An exponential function, like the one in this problem, is a mathematical function where a constant base is raised to a power or exponent. In this case, we are exploring the function \(y = 2^x\). This indicates that whatever value is selected for \(x\), the function's output is "2" raised to that power.
Exponential functions are fascinating because they model rapid growth or decay.

• In our example, if \(x = 1\), then the function outputs \(y = 2^1 = 2\).
• If \(x = 2\), it becomes \(y = 2^2 = 4\).
• As \(x\) increases, \(y\) grows at an accelerating pace.

This property makes exponential functions incredibly useful in real-world contexts, such as calculating population growth or compound interest in finance.
They visually resemble a J-shaped curve ascending steeply on a graph, especially as \(x\) increases.

Sometimes, it's necessary to convert units to solve a problem correctly and maintain consistency.
In this exercise, we're required to convert units from feet to inches and from inches to miles.
For distance, we know:

• 1 foot = 12 inches
• 1 mile = 63,360 inches

When a problem involves multiple units, ensuring everything is in alignment is key to getting the right answer.
In our case, starting with 2 feet and converting it to inches gives 24 inches.
Similarly, once we have a distance in inches, we can calculate its equivalent in miles, like converting 16,777,216 inches to about 265 miles.
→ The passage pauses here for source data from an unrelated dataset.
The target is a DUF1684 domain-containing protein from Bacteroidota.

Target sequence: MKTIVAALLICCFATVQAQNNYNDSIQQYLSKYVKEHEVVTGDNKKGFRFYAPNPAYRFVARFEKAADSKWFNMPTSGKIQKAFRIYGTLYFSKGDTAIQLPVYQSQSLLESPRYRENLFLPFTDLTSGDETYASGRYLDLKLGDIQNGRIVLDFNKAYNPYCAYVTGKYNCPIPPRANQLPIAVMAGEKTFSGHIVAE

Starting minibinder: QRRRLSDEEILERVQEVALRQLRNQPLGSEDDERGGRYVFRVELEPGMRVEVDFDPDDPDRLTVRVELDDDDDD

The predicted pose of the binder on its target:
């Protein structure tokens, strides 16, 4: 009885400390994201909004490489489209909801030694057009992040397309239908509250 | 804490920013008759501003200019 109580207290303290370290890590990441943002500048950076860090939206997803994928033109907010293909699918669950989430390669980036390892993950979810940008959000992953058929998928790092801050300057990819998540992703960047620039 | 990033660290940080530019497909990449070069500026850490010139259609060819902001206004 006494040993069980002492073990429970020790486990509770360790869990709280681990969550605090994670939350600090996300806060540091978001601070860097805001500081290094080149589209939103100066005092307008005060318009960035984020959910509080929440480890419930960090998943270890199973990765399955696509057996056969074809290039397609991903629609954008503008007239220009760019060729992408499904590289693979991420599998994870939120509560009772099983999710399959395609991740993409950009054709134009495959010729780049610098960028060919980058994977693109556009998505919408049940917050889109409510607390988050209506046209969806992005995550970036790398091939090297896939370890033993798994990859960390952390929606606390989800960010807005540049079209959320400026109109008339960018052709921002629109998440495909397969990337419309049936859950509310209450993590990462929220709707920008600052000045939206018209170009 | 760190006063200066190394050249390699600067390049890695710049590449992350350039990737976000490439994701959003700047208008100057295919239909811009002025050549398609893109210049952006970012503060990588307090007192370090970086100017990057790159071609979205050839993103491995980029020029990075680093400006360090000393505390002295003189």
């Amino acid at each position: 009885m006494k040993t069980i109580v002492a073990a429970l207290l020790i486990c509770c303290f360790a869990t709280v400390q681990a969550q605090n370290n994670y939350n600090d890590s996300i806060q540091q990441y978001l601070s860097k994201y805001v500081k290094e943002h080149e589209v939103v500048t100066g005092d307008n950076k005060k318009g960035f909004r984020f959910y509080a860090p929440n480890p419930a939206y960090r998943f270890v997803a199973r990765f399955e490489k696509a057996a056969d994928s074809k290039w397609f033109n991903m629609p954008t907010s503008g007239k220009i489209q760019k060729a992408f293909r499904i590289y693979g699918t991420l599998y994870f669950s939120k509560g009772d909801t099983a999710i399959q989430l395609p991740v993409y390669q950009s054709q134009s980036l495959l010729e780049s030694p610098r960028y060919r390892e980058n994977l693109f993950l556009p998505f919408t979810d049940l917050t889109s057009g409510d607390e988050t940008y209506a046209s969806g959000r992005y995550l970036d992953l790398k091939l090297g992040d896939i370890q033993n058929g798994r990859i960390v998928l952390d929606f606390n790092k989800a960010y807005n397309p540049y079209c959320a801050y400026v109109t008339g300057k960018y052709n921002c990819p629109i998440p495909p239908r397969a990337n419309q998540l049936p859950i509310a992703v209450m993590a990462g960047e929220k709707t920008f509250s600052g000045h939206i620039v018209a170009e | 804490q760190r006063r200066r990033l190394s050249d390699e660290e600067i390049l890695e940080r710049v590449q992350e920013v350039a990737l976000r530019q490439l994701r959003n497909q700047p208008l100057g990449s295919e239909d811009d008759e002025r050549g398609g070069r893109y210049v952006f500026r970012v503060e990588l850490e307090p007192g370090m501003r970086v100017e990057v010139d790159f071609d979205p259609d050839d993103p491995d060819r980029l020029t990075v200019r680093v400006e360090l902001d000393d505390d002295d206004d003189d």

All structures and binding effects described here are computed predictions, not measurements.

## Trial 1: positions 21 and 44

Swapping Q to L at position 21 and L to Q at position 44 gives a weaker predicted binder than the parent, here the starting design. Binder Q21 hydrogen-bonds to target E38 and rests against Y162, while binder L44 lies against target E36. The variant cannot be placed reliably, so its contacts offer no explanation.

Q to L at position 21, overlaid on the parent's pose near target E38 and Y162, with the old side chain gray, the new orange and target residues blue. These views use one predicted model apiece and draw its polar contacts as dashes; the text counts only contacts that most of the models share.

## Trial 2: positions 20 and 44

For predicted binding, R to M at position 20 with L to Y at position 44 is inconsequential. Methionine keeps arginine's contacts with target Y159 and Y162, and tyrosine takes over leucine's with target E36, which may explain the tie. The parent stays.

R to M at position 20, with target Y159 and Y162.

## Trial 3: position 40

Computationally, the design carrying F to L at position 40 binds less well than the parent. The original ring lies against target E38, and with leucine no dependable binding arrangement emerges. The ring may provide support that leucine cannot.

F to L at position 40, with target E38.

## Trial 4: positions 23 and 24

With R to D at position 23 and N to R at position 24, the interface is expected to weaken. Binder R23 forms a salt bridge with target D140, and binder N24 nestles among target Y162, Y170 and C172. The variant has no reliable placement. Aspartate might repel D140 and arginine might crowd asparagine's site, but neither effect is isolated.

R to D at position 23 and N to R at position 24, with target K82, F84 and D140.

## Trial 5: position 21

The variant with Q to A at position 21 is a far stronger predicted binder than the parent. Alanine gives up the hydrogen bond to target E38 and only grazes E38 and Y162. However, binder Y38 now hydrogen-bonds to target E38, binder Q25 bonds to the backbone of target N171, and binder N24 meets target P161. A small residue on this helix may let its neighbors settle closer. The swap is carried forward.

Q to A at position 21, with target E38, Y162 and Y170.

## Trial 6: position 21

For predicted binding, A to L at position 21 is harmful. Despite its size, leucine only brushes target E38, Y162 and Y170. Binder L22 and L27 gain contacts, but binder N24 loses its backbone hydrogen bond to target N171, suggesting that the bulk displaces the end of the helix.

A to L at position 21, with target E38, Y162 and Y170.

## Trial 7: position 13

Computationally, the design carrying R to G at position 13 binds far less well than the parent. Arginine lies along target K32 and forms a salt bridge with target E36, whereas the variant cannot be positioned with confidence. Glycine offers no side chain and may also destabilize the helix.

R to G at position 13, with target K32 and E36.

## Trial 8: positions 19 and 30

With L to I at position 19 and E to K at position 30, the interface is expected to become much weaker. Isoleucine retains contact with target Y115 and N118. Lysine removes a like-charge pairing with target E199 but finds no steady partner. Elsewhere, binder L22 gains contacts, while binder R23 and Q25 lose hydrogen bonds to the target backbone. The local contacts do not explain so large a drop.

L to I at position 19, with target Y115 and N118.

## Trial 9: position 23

When we plot functions such as \(y = 2^x\) or \(y = \log_2 x\) on a coordinate plane, it helps us visualize their behavior.
A coordinate plane consists of a horizontal axis (x-axis) and a vertical axis (y-axis), allowing us to chart the relationship between two variables.

• The x-axis generally represents the input values.
• The y-axis shows the calculated values or outputs.

This setup provides an effective way to understand how these mathematical functions grow and change.
In our example, we observe that as we move right on the x-axis, our exponential graph climbs rapidly vertically, showing expansive growth.
The logarithmic graph, meanwhile, gradually increases, displaying slower growth over a vast distance.

Logarithms are the inverse operations of exponentiation.
When dealing with a logarithm base 2, we're asking, "To what power must 2 be raised to achieve a certain number?" In mathematical terms, for the logarithm \(\log_2 x = y\), it means that \(2^y = x\).In this exercise's context, we want to know the value of \(x\) such that the graph reaches a height of 24 inches.
This forms the equation \(\log_2 x = 24\), which can be rewritten in exponential format as \(x = 2^{24}\).

• The answer to this is a substantial number, 16,777,216.
• This demonstrates how logarithmic growth continues increasing but at a decreasing rate compared to exponential growth.

Logarithmic functions like \(y = \log_2 x\) are frequently used in fields such as information technology and science to quantify processes occurring over a wide range of scales.